International trade is the exchange of goods, services and capital between countries. This type of trading has existed for centuries, but it is experiencing resurgence due to economic globalization. The international trade theory is the branch of economics that studies models of international trade and standby letter of credit Dubai. Over the past two decades, international trade has greatly increased, especially for developed countries and newly industrialized countries, promoting the growth of the latter.

The least developed countries such as Zimbabwe have not experienced such an increase in cross border trade. The volume of world trade increased fifteen-fold from 1950 to 1960 and has tripled between the fall of Berlin Wall and 2010. Regional agreements are of different types, each reflecting different degrees of economic integration.

Finally, the development of some protected areas may ultimately prove to be profitable for some foreign economies. Although the common agricultural policy hampered U. S. Agricultural imports, it however, increased orders of farm equipment.It’s difficult to conclude the benefits without the establishment of regional economic spaces for growing volumes of global trade.

This classification is the one proposed in 1961 by Bela Balassa in The Theory of Economic Integration. Indicators include exports of goods and services as a percentage of GDP; annual change in global production compared to the annual change in the volume of exports; total volume of imports and exports world and rate of open economies (exports + imports divided by the GDP).

Thus, Mike Moore, former president of the WTO said that regionalism could be used to complement and promote multilateralism, but it should in no way replace it. The other danger is a focus of regional economic groupings on their competitiveness with other major economies. The term economic war or the systematic search for competitiveness are symptoms of a return of mercantilist dogma, what Paul Krugman calls pop theory of global trade.

Growth in one factor can only occur with an increase in production in industries in which this factor is intensively used, this will lead to the release of a fixed factor, which will be available for use with a growing factor in the expanding industry.About 60 % of world GDP is used for services, majority of which are not subject to international trade (education, health care, government, wholesale and retail trade). This so-called non-tradable activities, ie not involved in international trade.

In 1950, Jacob Viner (The Custom Union Issue) attempted to predict the consequences of the establishment of regional economic unions. They claimed a double impact on trade: They are primarily destructive on trade flows, as partners of one economic union tend to reduce their imports from other countries.

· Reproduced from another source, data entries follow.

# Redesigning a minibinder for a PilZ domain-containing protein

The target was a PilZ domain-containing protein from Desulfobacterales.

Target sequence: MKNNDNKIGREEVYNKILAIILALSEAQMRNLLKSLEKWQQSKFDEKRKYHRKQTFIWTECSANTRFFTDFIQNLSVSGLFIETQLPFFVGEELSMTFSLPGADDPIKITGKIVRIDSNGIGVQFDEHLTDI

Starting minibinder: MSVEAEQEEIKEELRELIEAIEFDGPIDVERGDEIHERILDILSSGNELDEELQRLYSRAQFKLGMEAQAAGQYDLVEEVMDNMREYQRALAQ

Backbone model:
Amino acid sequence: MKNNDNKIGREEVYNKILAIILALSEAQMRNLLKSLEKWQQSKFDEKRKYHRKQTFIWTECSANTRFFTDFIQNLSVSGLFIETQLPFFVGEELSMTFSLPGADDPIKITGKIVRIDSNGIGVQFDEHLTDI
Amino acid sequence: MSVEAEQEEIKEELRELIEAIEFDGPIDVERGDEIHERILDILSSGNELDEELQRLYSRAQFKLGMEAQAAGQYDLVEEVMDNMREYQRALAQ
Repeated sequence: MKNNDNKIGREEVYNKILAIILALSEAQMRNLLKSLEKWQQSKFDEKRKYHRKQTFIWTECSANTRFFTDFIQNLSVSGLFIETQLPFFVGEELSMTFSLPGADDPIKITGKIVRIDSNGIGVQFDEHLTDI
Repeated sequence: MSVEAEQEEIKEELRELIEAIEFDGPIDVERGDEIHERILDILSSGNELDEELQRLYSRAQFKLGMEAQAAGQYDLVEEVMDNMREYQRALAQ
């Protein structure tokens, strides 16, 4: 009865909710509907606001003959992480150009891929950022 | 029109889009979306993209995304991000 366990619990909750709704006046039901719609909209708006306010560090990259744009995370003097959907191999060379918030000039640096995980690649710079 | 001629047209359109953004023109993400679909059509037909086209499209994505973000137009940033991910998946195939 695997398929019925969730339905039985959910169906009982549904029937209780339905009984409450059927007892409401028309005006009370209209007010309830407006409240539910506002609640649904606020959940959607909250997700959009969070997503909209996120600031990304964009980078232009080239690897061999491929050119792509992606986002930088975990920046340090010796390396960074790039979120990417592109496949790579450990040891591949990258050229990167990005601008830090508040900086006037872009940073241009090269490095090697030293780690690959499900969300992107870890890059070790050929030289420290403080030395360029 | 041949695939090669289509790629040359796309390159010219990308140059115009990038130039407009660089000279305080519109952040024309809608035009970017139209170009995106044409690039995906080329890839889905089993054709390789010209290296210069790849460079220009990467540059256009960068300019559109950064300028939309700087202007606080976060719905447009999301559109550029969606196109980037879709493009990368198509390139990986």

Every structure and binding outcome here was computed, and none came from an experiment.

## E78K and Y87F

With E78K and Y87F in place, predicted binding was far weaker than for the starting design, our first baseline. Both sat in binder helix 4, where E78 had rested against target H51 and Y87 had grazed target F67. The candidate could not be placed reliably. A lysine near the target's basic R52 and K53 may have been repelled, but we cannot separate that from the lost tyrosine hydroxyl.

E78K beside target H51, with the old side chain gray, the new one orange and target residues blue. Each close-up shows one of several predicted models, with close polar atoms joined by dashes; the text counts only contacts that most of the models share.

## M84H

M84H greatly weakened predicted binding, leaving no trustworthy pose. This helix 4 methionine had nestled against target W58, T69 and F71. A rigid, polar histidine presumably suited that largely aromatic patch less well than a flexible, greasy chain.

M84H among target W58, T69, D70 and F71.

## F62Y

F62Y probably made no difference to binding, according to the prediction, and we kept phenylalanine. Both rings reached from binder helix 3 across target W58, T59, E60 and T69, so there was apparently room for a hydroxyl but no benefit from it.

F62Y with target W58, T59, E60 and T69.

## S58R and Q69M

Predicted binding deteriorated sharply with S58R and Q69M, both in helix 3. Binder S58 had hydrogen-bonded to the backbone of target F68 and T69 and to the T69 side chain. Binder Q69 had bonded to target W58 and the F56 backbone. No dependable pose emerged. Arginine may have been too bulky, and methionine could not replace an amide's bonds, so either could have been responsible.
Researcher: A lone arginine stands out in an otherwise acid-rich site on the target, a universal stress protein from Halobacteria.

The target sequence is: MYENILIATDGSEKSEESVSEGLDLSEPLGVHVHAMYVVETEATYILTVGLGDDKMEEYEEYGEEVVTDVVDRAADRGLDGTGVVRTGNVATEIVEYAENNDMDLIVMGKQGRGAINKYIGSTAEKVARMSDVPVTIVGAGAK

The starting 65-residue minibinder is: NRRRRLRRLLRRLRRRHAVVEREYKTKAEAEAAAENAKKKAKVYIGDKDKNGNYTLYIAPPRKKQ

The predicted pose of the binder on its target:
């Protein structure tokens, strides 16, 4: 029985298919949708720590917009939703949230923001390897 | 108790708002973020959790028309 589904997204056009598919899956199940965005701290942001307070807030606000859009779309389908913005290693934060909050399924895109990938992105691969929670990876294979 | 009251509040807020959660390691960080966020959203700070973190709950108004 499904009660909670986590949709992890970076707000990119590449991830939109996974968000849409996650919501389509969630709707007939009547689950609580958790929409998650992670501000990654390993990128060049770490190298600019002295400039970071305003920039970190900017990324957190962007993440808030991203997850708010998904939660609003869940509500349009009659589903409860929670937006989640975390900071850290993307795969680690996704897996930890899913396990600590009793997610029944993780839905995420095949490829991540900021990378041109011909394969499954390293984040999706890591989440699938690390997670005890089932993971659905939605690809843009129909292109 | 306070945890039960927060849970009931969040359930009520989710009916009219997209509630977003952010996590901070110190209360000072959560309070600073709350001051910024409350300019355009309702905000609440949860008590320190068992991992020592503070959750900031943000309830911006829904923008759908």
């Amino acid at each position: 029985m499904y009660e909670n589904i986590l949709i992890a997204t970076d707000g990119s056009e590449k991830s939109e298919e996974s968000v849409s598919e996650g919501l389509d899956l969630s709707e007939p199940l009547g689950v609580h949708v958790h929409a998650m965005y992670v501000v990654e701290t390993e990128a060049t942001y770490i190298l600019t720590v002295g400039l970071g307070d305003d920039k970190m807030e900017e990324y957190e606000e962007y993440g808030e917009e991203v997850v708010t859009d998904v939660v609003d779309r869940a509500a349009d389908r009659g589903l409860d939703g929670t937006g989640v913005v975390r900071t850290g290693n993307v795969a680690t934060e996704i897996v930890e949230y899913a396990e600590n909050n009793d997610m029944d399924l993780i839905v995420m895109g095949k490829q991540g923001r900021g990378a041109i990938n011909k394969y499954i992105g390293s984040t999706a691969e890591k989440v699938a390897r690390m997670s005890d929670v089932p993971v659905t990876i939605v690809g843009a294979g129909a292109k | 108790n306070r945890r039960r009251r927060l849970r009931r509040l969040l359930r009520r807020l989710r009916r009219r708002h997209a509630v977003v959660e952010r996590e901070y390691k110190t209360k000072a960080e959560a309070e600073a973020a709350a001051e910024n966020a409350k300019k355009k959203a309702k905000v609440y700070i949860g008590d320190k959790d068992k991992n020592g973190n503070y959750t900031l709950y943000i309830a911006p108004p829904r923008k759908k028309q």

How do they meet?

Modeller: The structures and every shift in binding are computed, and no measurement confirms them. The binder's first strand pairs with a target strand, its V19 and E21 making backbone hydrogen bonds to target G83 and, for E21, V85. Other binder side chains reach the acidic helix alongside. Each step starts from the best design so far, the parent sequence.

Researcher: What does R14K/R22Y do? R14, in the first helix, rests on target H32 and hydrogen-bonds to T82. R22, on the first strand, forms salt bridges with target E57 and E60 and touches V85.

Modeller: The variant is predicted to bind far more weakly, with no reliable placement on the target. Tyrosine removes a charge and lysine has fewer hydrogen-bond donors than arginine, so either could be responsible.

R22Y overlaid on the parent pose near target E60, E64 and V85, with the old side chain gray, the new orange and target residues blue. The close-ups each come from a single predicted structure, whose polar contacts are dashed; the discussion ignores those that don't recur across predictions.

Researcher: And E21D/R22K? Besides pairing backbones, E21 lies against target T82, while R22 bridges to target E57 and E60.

This was for instance the case for Britain vis-a-vis the Commonwealth following its entry into the European Union, thus supplanting the imperial preference. More recently, the entry of Eastern Europe countries into the European Union may affect textile imports from Maghreb. They is another creative side flow. They enable collaboration and thus increased specialization of individual member countries increasing global trade. They allow a better understanding and increased knowledge of business partners that brings confidence and ease in trade (for example, it is easier to organize an exchange with the Germans than with the Chinese).